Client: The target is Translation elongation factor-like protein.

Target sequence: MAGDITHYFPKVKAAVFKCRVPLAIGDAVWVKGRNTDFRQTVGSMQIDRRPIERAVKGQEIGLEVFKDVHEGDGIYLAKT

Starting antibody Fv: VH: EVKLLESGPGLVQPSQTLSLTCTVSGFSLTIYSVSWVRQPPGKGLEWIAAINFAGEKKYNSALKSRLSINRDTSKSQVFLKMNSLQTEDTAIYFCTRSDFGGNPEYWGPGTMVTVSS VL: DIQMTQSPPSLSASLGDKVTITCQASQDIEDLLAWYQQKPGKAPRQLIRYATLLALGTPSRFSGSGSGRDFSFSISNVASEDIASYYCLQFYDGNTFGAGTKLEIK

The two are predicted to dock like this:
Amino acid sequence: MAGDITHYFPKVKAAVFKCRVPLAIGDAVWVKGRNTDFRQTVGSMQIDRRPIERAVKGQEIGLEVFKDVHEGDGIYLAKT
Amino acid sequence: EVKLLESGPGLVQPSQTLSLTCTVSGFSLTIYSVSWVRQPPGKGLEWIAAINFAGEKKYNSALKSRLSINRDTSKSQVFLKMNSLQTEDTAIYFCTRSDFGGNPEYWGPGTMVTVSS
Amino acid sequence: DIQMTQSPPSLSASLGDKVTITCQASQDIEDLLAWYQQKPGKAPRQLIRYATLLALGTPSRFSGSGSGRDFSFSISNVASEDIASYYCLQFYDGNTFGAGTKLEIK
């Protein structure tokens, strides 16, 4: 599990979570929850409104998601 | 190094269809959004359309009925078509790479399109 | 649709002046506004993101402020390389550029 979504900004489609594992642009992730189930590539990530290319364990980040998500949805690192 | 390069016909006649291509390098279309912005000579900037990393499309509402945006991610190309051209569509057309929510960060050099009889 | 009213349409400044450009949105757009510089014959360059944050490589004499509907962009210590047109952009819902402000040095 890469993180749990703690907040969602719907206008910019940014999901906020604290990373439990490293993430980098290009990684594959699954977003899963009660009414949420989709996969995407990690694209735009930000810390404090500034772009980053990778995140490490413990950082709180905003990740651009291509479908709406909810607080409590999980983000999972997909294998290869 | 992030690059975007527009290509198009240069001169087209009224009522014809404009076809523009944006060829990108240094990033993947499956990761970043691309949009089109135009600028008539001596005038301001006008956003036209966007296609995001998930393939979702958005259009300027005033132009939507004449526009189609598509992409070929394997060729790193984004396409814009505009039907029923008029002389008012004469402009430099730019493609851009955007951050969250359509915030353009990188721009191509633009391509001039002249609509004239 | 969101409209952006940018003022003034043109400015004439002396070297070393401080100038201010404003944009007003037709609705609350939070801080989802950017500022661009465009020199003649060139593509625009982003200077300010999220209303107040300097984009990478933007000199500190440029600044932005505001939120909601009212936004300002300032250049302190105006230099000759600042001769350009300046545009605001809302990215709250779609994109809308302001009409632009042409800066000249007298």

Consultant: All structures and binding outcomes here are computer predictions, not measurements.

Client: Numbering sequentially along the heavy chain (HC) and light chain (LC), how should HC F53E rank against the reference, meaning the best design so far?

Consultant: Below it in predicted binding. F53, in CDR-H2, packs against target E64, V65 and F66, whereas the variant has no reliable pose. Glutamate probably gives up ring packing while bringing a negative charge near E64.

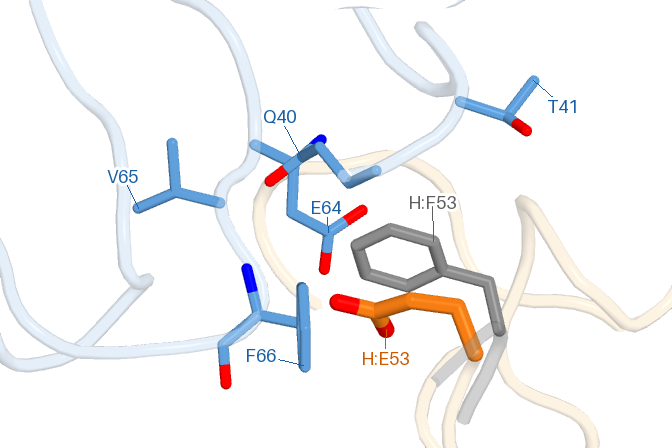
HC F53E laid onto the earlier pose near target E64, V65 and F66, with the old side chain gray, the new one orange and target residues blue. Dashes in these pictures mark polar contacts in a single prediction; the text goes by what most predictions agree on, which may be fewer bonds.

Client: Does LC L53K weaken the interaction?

...

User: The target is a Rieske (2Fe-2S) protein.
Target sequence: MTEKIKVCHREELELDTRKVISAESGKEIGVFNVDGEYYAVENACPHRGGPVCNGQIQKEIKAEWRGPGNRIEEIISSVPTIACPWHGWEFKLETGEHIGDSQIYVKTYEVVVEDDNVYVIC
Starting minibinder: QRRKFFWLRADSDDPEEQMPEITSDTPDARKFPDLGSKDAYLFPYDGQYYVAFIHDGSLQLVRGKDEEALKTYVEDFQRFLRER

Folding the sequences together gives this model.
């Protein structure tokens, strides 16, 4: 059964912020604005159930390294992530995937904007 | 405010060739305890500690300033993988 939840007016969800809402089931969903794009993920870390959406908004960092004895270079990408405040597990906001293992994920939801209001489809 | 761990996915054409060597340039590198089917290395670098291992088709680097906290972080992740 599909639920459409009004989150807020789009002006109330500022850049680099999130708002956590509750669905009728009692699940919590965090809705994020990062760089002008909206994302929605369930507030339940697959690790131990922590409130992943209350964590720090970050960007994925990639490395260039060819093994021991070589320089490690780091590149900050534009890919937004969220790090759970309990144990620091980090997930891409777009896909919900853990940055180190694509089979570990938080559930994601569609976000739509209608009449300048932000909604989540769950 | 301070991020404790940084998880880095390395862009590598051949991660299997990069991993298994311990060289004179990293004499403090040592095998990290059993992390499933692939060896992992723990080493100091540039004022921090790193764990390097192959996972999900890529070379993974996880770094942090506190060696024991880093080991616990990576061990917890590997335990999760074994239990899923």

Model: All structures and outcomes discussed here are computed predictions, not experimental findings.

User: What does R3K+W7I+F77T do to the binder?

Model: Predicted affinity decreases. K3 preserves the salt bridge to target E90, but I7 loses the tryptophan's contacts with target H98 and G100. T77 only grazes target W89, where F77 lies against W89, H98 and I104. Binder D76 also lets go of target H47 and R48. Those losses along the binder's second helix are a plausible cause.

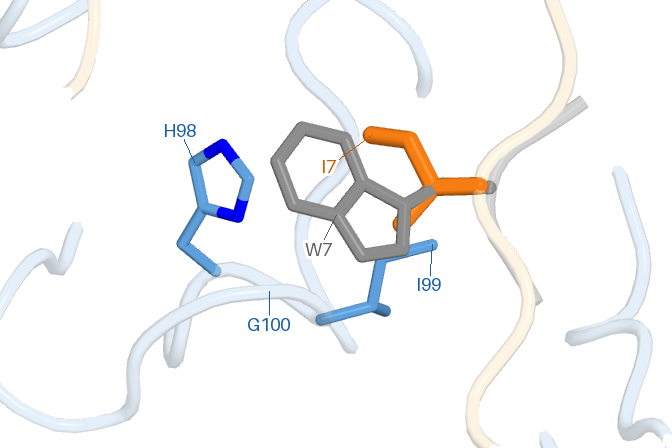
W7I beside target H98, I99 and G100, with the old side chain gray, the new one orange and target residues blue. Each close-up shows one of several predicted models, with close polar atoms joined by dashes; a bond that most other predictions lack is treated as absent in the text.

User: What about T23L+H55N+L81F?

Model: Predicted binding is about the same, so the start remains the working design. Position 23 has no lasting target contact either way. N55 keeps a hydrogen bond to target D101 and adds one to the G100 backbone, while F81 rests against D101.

- _What you should do_
What is the number of lines in these records that contain "Client"? Reply with the number only.

- _Solution for this task_
3